Berdasarkan perhitungan jumlah "mentions", pasangan calon presiden dan calon wakil presiden, Prabowo Subianto dan Hatta Rajasa unggul di media sosial (facebook 478.506 posting dan twitter 8.768.106 kicauan) berbanding dengan Joko Widodo dan Jusud Kalla (facebook 216.262 posting dan twitter 5.415.993 kicauan).
Namun di media "online" berbahasa Indonesia, Joko Widodo dan Jusuf Kalla unggul (316.062) dibanding Prabowo Subianto dan Hatta Rajasa (237.770).
Sementara di media "online" berbahasa Inggris, Prabowo Subianto dan Hatta Rajasa unggul tipis (2.272) dibanding Joko Widodo dan Jusuf Kalla (1.699).
Associate Director Awesometric, Tomi Satryatomo menjelaskan pemberitaan media mulai memanas saat penetapan capres dan cawapres tetapi perbincangan publik semakin tajam saat debat antarcapres.
Hal itu itu berarti debat merupakan alat efektif untuk menstimulasi publik dalam menentukan sikap politiknya.
Disebut bahwa dilihat dari pergeseran yang menarik, Prabowo-Hatta mendominasi media sosial untuk basis kelas menengah-bawah-desa (facebook) maupun kelas menegah-atas-kota (twitter) sedangkan Joko Widodo-Jusuf Kalla masih menjadi media di berita online.
Dinamika komunikasi menggambarkan kompetisi yang ketat untuk mempengaruhi persepsi publik dan meningkatkan elektabilitas kandidat.
Pengamat politik dari Universitas Indonesia Yon Mahmudi melihat aspek lain.

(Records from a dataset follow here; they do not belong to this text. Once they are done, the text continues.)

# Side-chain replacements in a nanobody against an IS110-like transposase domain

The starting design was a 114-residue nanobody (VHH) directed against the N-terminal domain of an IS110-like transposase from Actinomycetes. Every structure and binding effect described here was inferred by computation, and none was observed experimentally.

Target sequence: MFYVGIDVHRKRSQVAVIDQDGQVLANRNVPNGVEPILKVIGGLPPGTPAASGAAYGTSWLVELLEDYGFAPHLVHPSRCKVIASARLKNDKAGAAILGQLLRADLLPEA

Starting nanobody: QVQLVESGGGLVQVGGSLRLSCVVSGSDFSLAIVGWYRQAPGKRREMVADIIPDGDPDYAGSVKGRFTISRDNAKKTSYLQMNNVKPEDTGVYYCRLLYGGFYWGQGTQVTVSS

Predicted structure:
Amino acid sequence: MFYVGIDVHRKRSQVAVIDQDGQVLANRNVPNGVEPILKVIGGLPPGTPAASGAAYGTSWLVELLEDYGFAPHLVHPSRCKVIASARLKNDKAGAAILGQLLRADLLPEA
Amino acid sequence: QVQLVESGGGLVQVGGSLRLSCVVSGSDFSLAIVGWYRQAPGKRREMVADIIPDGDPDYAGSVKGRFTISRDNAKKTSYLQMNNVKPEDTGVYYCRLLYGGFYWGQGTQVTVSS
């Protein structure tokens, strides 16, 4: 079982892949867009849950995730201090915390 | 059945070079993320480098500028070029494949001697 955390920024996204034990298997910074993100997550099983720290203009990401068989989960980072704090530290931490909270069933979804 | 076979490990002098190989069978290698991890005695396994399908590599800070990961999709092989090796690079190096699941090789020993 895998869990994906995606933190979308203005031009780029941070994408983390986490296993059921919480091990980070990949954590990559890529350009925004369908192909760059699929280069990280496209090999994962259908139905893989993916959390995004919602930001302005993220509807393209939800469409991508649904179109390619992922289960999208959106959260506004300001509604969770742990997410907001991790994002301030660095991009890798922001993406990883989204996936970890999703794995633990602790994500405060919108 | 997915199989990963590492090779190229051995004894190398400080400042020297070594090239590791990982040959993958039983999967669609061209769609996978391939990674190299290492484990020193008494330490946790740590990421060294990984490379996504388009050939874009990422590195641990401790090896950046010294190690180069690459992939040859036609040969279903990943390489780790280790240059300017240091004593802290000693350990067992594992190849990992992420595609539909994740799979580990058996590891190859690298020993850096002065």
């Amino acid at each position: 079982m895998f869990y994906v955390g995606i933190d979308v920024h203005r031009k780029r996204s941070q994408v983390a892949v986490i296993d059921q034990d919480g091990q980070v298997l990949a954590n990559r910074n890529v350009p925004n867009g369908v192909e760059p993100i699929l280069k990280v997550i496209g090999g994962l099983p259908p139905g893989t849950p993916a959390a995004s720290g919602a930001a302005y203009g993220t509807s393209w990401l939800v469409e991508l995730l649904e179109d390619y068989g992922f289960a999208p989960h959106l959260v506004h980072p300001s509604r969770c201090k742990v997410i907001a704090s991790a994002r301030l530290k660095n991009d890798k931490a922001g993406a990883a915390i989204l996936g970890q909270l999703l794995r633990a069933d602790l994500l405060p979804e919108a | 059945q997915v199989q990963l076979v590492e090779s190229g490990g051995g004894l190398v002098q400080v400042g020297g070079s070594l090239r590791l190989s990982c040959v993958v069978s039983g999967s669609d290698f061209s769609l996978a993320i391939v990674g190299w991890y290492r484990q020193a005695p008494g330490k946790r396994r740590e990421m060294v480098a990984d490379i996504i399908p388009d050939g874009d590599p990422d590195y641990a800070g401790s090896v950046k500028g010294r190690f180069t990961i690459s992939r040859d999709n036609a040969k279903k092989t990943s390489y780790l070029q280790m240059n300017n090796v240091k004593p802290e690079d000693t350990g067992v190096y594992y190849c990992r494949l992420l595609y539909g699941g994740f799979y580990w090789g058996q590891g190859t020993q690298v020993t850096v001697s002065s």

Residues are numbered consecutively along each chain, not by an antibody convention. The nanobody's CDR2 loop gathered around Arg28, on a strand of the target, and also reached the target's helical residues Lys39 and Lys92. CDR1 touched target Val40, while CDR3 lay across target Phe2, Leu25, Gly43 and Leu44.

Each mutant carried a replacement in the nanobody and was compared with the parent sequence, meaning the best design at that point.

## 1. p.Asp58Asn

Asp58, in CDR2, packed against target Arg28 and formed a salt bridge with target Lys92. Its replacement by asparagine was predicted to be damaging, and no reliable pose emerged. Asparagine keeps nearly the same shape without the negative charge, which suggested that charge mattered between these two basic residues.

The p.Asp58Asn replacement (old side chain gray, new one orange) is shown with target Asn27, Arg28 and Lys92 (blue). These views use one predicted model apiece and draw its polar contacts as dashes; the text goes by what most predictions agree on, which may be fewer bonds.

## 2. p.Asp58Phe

"Pilpres dengan dua pasangan kandidat jelas menghemat biaya politik karena hanya berlangsung satu putaran namun biaya sosial meningkat karena terjadi ketegangan dan renggangnya hubungan antara kelompok yang berbeda pilihan politik," kata dosen Fakultas Ilmu Budaya UI dan menjabat Vice Director Institute of Leadership Development UI itu
Kedua capres dipersepsi publik mencerminkan dua gaya kepemimpinan yang berbeda, katanya.
Prabowo dipersepsi sebagai figur yang tegas, berani dan membawa ketertiban sedangkan Joko Widodo mewakili sosok yang merakyat, komunikatif, dan membangun kebersamaan.

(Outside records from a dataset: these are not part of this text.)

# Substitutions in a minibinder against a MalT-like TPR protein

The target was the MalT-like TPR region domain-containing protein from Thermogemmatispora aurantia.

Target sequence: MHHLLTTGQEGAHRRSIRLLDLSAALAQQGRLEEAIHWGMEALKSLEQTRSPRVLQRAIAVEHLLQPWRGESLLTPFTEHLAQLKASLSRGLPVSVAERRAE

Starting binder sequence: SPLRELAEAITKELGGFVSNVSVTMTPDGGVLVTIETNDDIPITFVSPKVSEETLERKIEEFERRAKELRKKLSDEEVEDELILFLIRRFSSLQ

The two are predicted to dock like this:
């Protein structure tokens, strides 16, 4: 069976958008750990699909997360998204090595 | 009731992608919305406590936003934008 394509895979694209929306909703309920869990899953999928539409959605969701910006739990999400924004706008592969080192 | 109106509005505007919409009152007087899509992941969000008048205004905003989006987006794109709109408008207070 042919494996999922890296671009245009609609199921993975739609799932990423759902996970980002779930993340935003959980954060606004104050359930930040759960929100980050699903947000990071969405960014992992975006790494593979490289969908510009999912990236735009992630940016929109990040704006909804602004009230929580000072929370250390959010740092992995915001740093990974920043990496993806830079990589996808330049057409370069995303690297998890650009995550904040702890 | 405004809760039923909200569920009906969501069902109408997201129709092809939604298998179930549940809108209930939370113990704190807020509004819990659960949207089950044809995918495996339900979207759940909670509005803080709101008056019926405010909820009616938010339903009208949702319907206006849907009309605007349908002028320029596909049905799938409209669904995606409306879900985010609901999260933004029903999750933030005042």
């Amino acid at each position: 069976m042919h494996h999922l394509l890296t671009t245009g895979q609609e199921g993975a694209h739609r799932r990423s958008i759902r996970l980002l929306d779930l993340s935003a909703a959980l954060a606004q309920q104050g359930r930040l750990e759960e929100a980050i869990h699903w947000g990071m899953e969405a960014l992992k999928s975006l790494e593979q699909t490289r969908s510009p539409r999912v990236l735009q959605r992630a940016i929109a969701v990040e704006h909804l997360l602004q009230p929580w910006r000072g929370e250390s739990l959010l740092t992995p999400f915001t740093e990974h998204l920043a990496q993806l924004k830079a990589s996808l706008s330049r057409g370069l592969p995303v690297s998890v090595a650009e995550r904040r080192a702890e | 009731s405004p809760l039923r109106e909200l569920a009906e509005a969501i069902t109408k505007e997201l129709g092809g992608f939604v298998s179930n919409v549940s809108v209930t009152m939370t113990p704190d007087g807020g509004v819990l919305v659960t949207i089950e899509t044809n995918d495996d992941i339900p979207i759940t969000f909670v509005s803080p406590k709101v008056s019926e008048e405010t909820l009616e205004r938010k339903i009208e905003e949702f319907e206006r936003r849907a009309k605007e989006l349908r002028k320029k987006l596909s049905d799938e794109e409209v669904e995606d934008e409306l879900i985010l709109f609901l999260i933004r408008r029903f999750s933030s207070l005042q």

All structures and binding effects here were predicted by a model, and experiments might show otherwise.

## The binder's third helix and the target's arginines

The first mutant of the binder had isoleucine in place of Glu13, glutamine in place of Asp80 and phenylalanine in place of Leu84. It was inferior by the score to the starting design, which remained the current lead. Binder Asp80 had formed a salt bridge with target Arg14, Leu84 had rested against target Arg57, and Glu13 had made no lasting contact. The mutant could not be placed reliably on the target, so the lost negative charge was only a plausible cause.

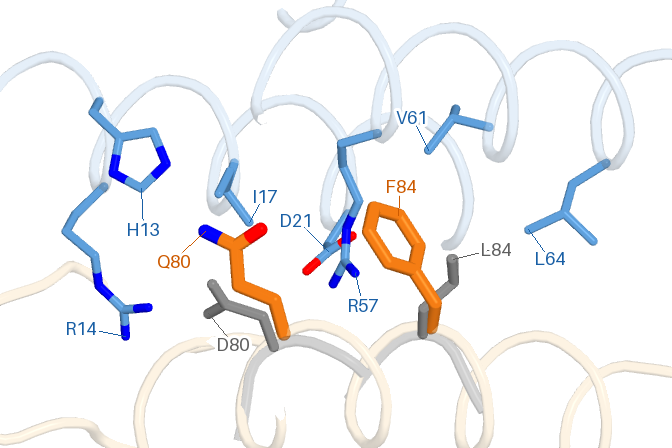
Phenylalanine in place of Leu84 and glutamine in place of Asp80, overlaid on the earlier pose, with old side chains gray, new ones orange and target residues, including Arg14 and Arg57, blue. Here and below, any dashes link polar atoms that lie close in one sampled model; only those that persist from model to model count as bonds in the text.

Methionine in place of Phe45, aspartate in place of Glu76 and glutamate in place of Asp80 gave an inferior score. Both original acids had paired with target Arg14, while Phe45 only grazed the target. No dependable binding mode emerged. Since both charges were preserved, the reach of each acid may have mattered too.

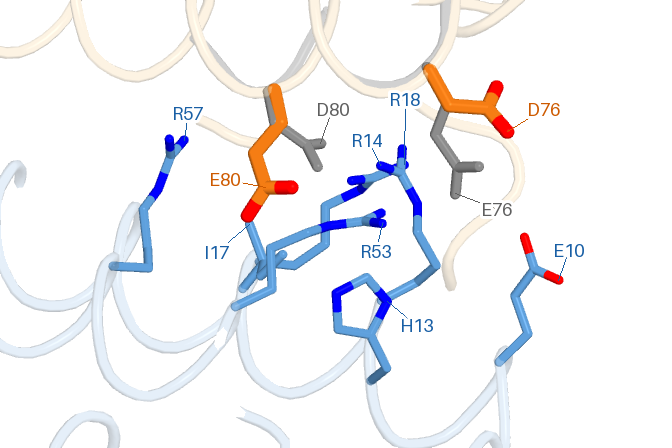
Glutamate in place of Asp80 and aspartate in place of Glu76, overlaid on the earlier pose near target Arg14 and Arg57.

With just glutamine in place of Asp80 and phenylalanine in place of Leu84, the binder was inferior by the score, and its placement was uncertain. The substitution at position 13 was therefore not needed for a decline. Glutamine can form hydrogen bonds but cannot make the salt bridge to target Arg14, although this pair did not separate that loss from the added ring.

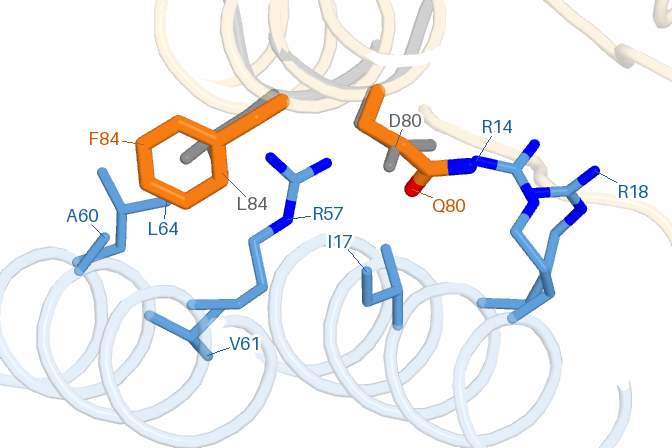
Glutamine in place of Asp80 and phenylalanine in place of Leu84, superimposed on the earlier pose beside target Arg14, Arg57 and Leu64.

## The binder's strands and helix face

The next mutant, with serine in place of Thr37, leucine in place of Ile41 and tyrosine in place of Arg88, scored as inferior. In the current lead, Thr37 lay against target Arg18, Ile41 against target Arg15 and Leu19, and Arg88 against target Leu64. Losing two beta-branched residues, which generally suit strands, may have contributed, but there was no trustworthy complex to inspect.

"Presiden terpilih akan melahirkan kultur kepemimpinan baru. Yang penting, apakah gaya kepemimpinan itu efektif mendorong reformasi birokrasi dan meningkatkan kualitas pelayanan publik," kata Yon.

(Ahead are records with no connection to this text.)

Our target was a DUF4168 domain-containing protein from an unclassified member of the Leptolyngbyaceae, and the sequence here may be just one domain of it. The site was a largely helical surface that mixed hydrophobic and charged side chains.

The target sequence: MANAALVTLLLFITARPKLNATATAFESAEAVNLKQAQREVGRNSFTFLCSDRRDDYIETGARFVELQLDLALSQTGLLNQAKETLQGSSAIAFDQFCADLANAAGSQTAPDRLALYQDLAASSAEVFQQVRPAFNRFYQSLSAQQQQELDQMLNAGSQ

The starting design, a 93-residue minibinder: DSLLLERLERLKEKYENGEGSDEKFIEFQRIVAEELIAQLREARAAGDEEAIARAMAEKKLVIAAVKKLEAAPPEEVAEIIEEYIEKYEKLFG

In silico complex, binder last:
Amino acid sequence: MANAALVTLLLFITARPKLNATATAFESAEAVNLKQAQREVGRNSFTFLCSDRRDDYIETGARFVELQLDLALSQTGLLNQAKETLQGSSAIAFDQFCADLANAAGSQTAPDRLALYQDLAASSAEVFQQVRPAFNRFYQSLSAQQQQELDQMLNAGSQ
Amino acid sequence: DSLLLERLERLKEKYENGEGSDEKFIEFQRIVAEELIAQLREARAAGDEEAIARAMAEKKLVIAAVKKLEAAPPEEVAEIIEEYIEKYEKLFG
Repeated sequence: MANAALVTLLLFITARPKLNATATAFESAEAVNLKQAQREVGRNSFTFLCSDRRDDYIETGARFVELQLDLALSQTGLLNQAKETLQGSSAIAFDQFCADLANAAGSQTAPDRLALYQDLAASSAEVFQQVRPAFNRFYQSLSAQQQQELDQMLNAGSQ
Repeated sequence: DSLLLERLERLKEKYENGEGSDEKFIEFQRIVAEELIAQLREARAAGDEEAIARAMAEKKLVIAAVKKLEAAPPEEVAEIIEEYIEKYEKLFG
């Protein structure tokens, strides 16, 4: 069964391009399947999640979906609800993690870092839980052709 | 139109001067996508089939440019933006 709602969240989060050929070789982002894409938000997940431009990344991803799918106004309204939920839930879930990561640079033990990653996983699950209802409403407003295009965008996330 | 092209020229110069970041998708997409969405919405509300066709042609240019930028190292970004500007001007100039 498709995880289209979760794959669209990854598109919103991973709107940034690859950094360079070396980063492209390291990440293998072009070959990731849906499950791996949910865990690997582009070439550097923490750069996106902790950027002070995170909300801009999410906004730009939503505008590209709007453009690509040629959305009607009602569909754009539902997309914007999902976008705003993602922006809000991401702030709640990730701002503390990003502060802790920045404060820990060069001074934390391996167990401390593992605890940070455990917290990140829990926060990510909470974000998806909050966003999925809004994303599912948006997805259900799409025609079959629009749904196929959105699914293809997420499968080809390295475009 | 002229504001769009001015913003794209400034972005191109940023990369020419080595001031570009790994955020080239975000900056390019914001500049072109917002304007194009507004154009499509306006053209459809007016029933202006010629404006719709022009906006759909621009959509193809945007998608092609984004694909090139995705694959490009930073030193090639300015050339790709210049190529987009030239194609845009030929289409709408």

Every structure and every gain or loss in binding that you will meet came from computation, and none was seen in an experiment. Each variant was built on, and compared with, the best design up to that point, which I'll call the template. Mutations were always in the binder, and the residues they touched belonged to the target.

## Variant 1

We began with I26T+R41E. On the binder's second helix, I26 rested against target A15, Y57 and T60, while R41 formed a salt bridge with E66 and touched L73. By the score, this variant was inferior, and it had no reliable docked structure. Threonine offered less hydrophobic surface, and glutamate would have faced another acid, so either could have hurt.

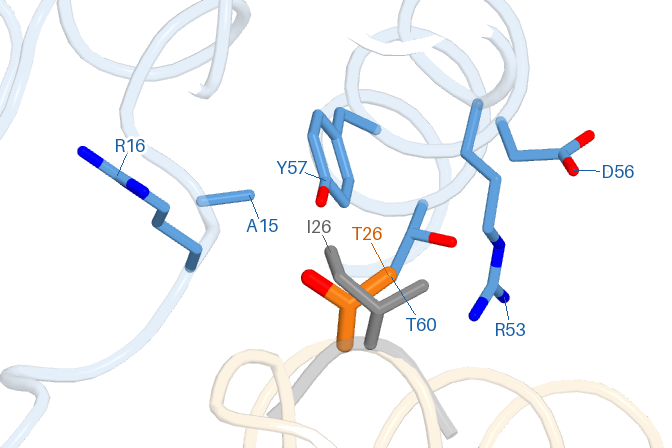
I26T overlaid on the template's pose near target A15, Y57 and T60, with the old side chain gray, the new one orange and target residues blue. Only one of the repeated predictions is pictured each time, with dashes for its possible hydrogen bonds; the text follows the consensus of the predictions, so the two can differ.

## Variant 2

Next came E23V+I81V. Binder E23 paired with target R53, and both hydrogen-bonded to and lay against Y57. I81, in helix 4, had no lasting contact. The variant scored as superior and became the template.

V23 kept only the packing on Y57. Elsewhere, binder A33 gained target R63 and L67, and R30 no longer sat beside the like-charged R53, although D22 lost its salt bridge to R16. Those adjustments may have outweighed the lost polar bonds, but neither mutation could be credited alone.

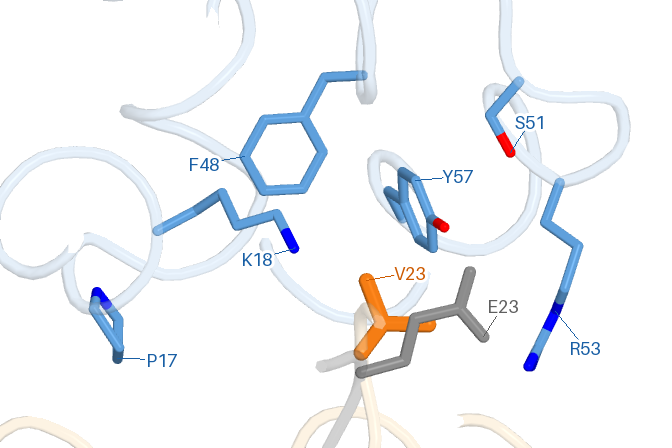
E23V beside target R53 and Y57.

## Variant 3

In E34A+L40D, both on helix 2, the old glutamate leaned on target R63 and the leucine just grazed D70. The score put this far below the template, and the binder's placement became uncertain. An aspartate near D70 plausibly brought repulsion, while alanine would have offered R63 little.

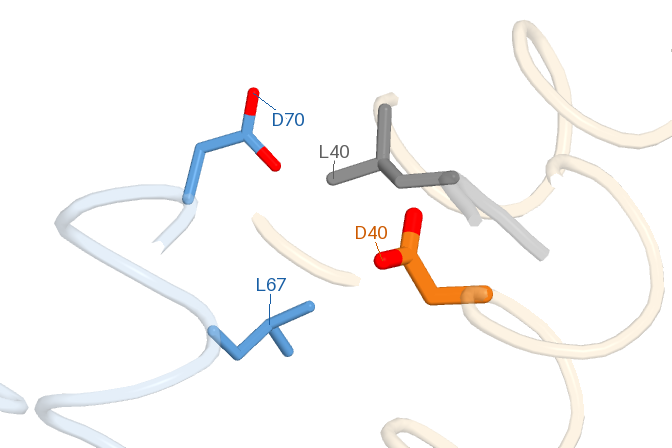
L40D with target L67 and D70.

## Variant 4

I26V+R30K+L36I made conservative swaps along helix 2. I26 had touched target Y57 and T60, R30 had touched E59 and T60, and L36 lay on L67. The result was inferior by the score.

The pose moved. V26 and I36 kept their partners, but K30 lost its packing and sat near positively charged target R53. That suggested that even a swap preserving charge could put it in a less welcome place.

Direktur Eksekutif CIR Sapto Waluyo menelusuri karakter" netizen" (publik yang mengakses internet apakah sama dengan "the real citizen" (warga negara) yang tinggal di berbagai daerah dengan kondisi beragam.
"Kita menyaksikan perbincangan panas di dunia maya, bahkan terjadi twitwar (perang virtual). Di lapangan juga mulai terlihat bentrok antara pendukung capres bahkan ancaman provokasi kekerasan seperti di Yogyakarta," kata Sapto.
Menurut dia perlu mekanisme kontrol di media sosial.
Staf Khusus Menkominfo Ahmad Mabruri menerima masukan kritis dalam diskusi.
"Pemerintah menjamin kebebasan berpendapat sesuai konstitusi tetapi juga menjaga stabilitas sosial-politik," katanya.
Keseimbangan peran, menurut dia, perlu dilakukan di masa Pilpres, jangan sampai terjadi benturan, apalagi konflik yang meluas sehingga menggoyahkan stabilitas nasional.